Death Cab for Cutie’s Walla Battles Homeland Security, Discovers Krautrock
Death Cab for Cutie can be forgiven for taking an abnormally long time working on the follow-up to 2005’s Plans. The usually prolific band maybe needed to take a breath after pumping out five studio albums in seven years. Or maybe the tardiness can be blamed on the U.S. government. More on that in the next paragraph. In an entry on his official blog, Death Cab guitarist Chris Walla says that the band is six songs into the new, Jack Kerouac-inspired album and “it’s pretty weird and pretty spectacular.” Walla cites one song as a “ten minute long Can jam,” a reference to the Krautrock pioneers, which does sound pretty weird and pretty spectacular. There might have been even more progress on the new album, however, had it not been for the U.S. Customs and Border Protection.

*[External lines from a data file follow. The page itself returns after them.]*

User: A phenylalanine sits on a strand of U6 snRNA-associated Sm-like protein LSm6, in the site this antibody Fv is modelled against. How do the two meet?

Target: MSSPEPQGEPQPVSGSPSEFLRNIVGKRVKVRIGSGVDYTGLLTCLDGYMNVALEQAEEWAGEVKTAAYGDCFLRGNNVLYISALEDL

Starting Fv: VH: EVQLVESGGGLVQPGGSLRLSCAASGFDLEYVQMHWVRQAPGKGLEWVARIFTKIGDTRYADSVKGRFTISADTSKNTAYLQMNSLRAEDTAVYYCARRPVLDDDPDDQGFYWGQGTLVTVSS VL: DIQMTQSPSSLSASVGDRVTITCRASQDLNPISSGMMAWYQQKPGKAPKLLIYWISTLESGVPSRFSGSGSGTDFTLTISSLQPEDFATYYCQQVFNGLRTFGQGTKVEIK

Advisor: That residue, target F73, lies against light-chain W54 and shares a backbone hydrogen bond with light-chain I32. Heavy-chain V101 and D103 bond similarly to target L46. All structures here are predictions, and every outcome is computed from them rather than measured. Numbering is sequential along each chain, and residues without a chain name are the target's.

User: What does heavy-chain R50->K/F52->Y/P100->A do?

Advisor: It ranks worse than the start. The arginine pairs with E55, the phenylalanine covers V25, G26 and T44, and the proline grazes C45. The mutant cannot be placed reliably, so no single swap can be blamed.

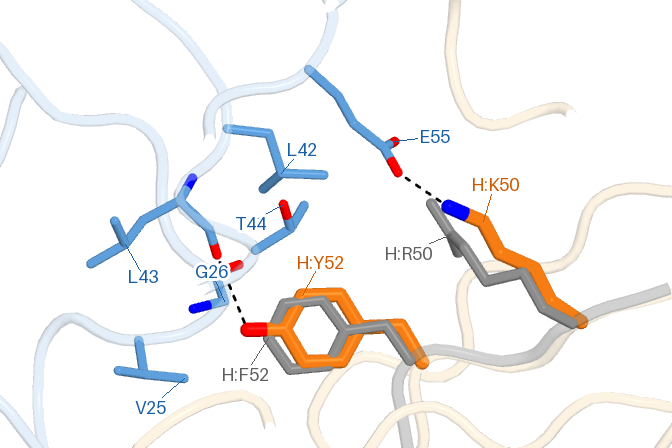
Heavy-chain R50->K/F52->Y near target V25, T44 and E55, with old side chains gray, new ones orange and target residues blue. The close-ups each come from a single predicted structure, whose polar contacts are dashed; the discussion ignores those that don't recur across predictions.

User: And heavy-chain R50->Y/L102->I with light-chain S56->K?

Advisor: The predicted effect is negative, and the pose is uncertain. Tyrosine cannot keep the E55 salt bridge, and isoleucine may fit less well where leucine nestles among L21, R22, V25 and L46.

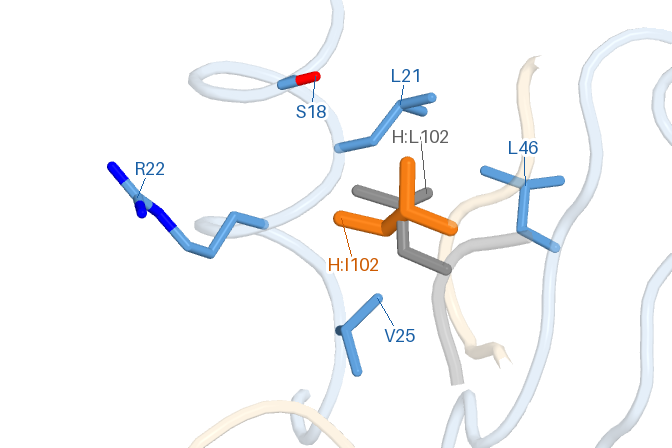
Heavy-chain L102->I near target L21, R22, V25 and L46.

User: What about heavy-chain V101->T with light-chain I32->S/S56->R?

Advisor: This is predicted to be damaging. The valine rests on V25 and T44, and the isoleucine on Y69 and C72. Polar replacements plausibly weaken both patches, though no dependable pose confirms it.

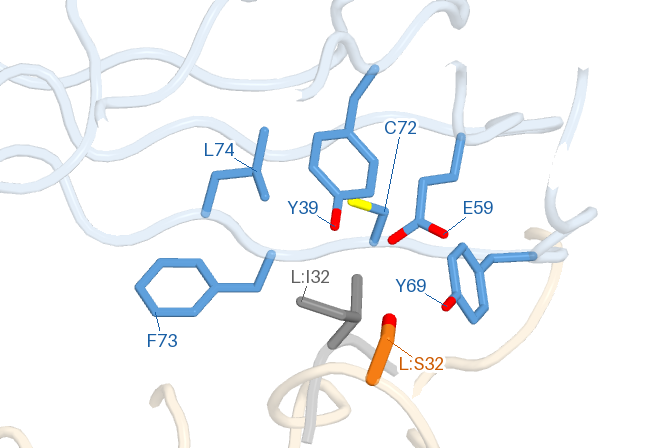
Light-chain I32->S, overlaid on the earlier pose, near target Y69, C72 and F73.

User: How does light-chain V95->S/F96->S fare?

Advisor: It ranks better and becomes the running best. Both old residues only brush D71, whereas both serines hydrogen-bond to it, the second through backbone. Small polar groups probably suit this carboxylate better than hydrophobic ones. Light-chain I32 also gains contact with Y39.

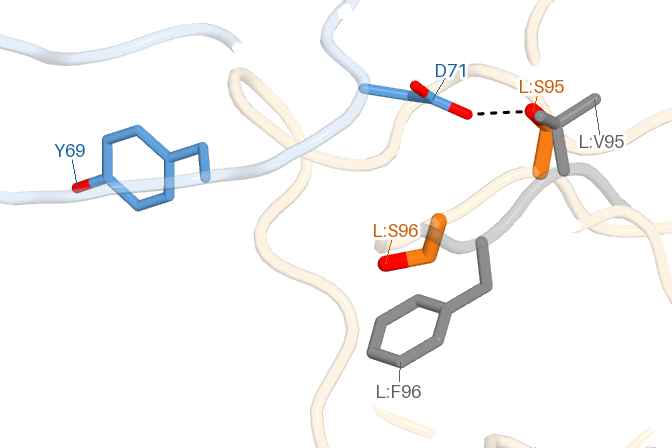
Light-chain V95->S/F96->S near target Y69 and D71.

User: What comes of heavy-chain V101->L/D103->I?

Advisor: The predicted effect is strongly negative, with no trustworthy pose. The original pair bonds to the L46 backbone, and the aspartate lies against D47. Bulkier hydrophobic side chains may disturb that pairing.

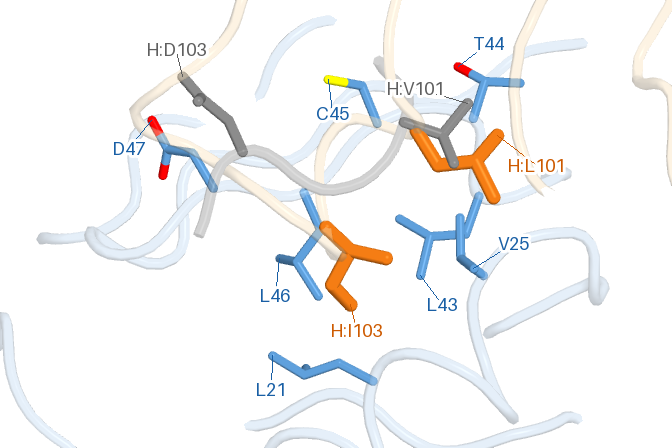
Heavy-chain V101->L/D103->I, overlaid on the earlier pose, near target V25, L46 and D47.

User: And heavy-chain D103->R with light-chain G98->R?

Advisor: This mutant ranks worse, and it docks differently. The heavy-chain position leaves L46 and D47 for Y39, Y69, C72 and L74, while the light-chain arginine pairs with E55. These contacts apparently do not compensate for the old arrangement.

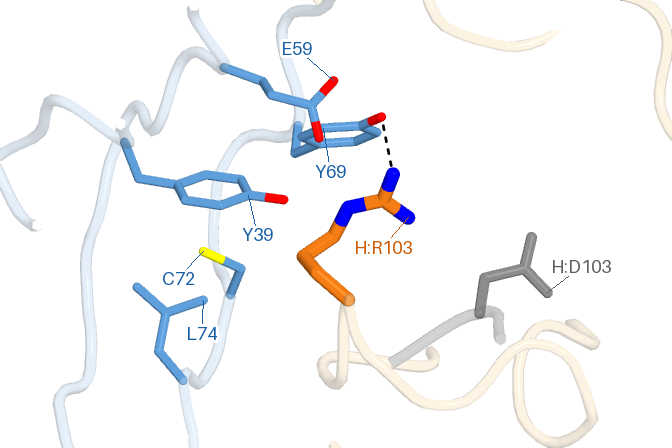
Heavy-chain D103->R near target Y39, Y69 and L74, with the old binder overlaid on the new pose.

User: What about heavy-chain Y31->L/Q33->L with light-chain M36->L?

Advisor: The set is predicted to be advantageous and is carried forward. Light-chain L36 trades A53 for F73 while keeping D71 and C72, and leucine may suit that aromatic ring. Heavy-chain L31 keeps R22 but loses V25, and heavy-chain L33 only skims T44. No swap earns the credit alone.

For those who didn’t know, Walla recorded his upcoming solo album Field Manual in Vancouver. On September 19th, an employee at the British Columbian studio was to drive down to Seattle with the songs in order to get them mixed. The truncated version of a long, long story is that U.S. Customs seized the hard drive containing Walla’s songs because they were improperly declared at the border near Blaine, Washington. Evidently, hard drives give border cops the woolies. The hard drive underwent intense computer forensic scrutiny before being returned to the border checkpoint from whence it came (Walla has made water-boarding jokes about it), and has been sitting on a shelf at Peace Arch station for over a month. Walla says no government officials notified his people in that time (even though Homeland Security insists they made three phone calls to pick up the device).
If the drive is in a customs office in Washington State, how can the album still come out in January, you ask? Thank the miracle that is the mail. Hippowest, the studio handling the sessions, shipped Walla the mixes, giving him adequate time to listen to the tapes. It also made the hard drive sitting in the customs station unnecessary, unless some gutsy DCFC fan wants to bust in there and get a first listen to the unmixed solo songs of Chris Walla.